● **Problem details**:
For the entries below, work out how many lines include the string "incumbent", then write only that number.

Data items
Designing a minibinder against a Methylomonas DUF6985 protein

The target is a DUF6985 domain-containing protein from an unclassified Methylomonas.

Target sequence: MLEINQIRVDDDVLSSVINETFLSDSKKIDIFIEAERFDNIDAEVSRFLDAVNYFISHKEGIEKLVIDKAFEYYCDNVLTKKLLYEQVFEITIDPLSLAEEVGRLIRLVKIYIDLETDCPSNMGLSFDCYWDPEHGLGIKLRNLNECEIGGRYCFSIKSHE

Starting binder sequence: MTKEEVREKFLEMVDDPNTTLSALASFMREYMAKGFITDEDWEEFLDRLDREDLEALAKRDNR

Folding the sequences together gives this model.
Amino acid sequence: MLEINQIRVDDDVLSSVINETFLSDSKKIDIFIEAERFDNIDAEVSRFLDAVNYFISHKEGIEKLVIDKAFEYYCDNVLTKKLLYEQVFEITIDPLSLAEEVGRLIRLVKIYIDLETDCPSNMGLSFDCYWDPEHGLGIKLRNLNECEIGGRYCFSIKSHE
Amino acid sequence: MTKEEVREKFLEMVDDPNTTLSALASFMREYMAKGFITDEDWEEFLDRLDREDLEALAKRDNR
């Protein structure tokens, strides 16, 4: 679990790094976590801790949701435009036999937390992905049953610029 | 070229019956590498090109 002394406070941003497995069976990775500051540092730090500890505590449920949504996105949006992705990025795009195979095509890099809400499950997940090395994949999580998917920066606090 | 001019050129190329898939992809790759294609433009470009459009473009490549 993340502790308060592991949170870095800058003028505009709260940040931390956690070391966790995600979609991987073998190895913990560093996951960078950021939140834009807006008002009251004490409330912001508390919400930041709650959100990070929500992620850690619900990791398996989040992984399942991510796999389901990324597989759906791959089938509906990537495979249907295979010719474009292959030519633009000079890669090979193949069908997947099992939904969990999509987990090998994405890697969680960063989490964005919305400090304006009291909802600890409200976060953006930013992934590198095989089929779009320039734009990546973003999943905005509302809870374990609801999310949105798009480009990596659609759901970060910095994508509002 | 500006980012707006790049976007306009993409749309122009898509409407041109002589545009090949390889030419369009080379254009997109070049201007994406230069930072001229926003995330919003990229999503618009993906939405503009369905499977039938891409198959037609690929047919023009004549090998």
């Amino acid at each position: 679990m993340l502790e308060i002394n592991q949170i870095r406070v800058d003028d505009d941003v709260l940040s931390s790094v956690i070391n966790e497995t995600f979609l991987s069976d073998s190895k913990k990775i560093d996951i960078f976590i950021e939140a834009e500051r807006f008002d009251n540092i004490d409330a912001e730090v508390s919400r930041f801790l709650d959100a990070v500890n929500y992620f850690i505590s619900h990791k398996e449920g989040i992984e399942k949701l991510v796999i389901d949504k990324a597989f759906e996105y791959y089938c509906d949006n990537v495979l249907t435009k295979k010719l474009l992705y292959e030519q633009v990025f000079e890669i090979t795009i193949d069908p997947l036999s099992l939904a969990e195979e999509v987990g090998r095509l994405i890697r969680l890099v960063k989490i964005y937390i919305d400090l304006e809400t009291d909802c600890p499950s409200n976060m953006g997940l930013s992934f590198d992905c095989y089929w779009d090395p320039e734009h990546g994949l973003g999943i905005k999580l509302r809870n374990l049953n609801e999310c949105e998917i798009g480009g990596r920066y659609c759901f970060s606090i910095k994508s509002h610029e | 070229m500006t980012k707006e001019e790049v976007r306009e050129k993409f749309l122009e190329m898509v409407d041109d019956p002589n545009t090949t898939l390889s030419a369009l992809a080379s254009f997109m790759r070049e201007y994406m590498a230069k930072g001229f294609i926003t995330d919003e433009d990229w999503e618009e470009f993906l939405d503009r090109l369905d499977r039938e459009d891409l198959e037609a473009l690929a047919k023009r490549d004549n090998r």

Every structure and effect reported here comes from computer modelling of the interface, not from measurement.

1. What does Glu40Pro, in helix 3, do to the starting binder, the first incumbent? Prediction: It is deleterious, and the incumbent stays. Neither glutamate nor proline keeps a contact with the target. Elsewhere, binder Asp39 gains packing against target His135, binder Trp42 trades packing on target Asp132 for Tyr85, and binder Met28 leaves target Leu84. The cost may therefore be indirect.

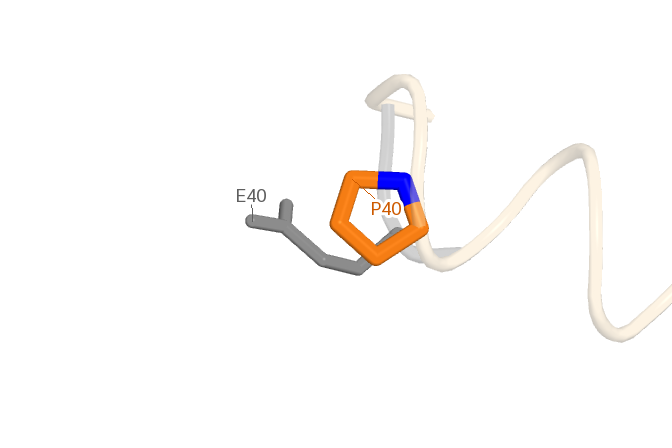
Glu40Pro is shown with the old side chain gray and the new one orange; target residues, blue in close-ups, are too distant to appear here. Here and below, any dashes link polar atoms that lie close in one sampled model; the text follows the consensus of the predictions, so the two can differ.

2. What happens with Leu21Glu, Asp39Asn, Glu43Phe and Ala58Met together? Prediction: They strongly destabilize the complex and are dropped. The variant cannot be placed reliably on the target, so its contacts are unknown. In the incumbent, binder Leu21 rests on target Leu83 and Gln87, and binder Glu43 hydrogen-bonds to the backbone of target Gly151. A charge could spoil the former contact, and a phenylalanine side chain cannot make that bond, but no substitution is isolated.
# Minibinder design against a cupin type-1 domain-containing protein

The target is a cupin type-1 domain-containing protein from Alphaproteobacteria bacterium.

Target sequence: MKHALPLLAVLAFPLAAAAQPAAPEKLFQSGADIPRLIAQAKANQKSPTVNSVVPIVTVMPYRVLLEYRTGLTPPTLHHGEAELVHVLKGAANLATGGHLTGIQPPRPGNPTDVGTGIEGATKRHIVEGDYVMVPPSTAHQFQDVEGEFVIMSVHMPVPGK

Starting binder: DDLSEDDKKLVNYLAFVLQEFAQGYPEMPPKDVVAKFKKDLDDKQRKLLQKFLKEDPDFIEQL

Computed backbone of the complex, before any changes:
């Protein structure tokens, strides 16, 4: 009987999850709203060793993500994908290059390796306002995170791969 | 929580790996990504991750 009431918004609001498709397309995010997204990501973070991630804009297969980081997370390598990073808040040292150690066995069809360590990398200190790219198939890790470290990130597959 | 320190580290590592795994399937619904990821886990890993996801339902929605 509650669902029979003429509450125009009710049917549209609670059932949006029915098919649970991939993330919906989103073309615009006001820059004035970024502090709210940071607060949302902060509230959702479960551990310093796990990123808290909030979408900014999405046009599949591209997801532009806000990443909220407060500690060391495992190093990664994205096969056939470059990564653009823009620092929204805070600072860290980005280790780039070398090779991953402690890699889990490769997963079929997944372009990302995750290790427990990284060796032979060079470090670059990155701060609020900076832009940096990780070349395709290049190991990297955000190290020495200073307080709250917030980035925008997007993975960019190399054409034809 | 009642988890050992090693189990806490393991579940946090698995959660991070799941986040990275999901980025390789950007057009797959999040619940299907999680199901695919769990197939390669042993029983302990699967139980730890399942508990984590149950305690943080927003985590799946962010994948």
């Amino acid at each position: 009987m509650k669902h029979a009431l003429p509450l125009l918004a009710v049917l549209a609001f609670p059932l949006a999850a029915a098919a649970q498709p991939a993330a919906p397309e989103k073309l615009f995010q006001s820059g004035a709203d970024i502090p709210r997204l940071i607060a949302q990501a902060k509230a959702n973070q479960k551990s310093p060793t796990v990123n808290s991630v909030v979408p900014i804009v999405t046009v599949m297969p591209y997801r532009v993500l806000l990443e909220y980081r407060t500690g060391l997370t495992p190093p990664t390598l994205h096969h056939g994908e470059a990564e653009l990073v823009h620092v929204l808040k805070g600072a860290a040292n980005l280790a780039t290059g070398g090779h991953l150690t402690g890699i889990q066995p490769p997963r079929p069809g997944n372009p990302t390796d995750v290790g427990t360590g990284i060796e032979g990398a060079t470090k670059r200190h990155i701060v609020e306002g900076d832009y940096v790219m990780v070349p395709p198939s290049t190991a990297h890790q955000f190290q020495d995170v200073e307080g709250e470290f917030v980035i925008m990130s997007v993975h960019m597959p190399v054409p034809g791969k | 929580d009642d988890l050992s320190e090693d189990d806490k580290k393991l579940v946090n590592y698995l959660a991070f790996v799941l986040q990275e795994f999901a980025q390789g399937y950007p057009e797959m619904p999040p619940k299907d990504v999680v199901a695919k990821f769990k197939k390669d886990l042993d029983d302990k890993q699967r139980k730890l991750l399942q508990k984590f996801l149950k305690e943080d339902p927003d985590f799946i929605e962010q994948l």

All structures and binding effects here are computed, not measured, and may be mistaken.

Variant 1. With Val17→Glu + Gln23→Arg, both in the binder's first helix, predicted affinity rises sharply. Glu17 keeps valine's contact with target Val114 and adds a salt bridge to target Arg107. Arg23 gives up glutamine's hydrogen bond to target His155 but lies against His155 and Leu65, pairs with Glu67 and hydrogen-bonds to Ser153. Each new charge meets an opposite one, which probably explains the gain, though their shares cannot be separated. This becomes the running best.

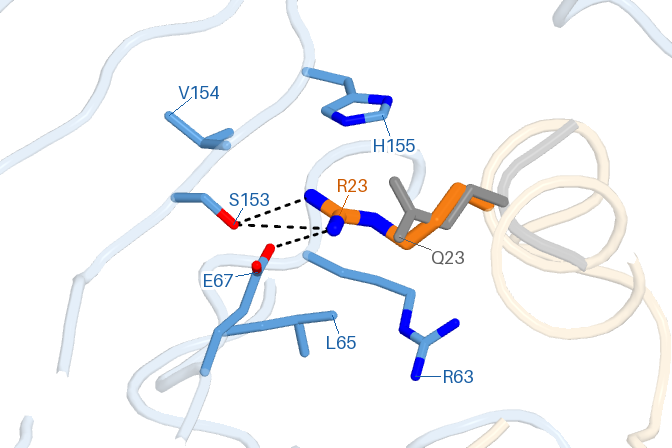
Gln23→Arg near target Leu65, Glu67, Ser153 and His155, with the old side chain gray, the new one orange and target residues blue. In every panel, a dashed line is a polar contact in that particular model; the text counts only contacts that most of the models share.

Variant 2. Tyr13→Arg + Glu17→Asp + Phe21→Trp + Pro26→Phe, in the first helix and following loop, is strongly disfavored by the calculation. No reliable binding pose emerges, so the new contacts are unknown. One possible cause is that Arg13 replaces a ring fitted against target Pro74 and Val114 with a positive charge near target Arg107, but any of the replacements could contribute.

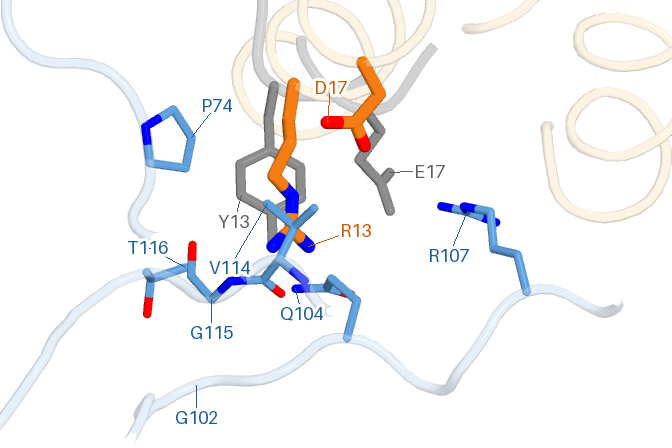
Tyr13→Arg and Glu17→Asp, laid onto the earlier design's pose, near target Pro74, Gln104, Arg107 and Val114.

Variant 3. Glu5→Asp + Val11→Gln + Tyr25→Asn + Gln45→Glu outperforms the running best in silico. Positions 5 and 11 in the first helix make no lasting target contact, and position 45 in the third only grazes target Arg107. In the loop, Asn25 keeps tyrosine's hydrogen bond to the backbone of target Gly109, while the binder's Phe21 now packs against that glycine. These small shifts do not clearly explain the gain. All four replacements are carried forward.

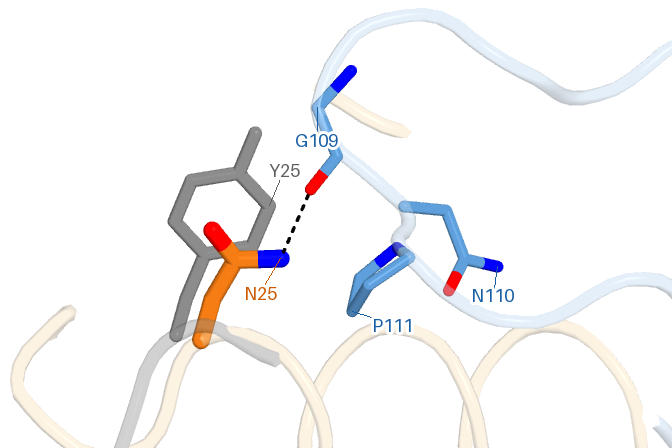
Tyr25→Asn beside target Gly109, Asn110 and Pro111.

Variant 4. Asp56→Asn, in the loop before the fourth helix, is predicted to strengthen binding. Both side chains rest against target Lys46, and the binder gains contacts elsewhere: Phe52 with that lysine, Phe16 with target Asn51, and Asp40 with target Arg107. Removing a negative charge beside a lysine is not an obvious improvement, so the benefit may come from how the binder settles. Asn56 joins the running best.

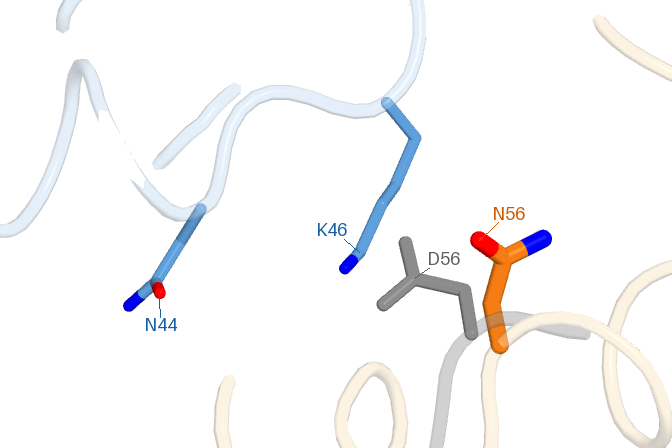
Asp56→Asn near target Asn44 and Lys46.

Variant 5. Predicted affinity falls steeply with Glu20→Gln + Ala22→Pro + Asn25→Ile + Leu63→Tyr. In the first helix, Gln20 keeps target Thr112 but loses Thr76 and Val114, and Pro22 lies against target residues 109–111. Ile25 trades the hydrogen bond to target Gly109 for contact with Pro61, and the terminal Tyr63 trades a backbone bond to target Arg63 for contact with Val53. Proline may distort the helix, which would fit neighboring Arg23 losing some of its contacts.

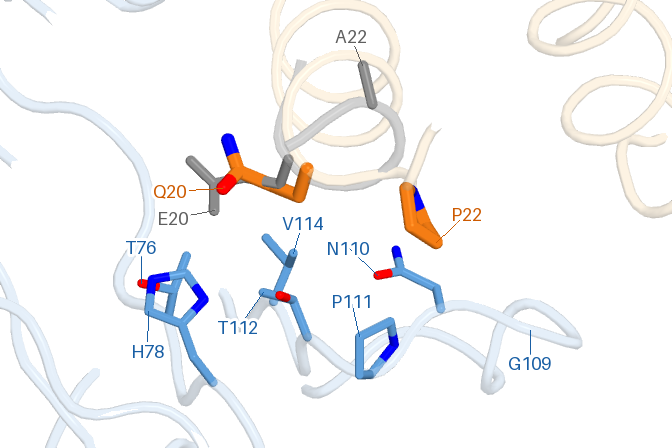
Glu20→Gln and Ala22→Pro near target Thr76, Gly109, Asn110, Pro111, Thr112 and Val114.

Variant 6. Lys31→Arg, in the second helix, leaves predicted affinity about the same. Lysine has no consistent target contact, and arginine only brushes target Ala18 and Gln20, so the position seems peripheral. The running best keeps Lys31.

● **Output for this exercise**:
2